**Task instructions:** What lines in the records below mention "complex"? List them all.

Collected data entries

────────────────

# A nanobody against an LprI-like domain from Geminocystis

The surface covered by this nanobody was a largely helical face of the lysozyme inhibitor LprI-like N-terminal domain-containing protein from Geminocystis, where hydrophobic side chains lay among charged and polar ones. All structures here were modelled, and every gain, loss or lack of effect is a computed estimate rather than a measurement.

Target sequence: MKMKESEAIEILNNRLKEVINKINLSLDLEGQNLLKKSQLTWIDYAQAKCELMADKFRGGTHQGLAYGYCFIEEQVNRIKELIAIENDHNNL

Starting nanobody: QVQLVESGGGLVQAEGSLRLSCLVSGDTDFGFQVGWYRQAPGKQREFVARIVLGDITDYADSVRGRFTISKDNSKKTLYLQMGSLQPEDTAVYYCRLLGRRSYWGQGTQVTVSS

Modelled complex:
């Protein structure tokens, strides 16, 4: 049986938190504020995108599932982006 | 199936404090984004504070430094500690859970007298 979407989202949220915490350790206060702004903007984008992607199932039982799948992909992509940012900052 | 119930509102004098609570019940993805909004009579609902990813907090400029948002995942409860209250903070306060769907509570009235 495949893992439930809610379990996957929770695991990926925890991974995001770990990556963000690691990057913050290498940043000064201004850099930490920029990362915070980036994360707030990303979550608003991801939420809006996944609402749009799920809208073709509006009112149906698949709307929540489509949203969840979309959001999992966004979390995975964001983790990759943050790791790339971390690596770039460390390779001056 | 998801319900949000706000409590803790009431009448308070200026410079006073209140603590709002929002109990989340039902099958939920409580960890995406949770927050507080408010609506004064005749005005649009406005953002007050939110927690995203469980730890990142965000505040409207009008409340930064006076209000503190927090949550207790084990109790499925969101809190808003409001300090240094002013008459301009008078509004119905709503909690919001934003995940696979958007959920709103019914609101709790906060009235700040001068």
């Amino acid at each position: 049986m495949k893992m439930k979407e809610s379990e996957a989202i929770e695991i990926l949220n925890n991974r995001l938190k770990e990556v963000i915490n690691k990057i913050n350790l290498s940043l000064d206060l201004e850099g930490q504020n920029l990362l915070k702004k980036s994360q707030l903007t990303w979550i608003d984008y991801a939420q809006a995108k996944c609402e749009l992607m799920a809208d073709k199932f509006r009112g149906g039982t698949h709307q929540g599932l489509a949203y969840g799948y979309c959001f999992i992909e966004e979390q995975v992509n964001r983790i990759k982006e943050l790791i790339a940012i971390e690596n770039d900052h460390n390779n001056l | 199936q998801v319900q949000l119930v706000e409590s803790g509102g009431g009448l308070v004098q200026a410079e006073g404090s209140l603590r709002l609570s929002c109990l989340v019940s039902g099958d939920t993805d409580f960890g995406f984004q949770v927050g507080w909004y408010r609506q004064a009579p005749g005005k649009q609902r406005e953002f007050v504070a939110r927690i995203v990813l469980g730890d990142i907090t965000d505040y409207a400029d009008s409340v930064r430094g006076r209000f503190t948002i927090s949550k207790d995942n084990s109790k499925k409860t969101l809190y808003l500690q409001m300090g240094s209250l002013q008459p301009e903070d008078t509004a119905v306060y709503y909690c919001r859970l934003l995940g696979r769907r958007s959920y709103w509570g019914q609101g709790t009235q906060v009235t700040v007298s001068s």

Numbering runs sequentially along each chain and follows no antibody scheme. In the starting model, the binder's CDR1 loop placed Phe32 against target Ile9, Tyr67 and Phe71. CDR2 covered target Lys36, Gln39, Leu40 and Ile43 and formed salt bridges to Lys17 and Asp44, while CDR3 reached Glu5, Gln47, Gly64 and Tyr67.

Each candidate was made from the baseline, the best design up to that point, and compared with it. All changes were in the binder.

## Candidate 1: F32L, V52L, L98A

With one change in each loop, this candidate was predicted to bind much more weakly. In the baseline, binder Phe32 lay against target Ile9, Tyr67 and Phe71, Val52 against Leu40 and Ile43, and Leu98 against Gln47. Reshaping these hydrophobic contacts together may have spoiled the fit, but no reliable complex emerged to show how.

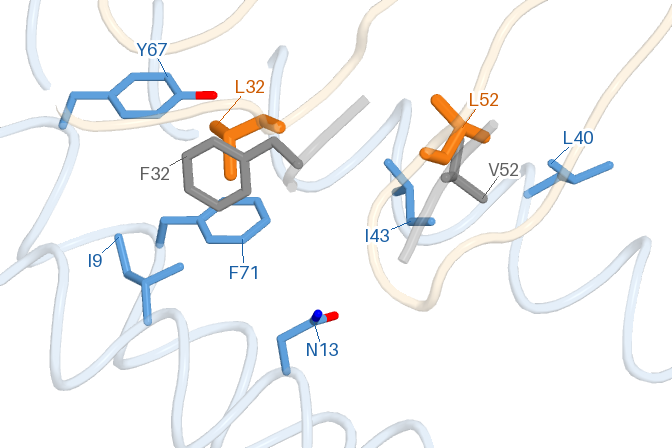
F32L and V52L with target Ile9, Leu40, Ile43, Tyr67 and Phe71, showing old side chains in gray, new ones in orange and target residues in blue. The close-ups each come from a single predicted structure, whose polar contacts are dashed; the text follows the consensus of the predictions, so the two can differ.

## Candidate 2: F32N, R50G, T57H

────────────────

**Exercise result:**
Modelled complex:
With one change in each loop, this candidate was predicted to bind much more weakly. In the baseline, binder Phe32 lay against target Ile9, Tyr67 and Phe71, Val52 against Leu40 and Ile43, and Leu98 against Gln47. Reshaping these hydrophobic contacts together may have spoiled the fit, but no reliable complex emerged to show how.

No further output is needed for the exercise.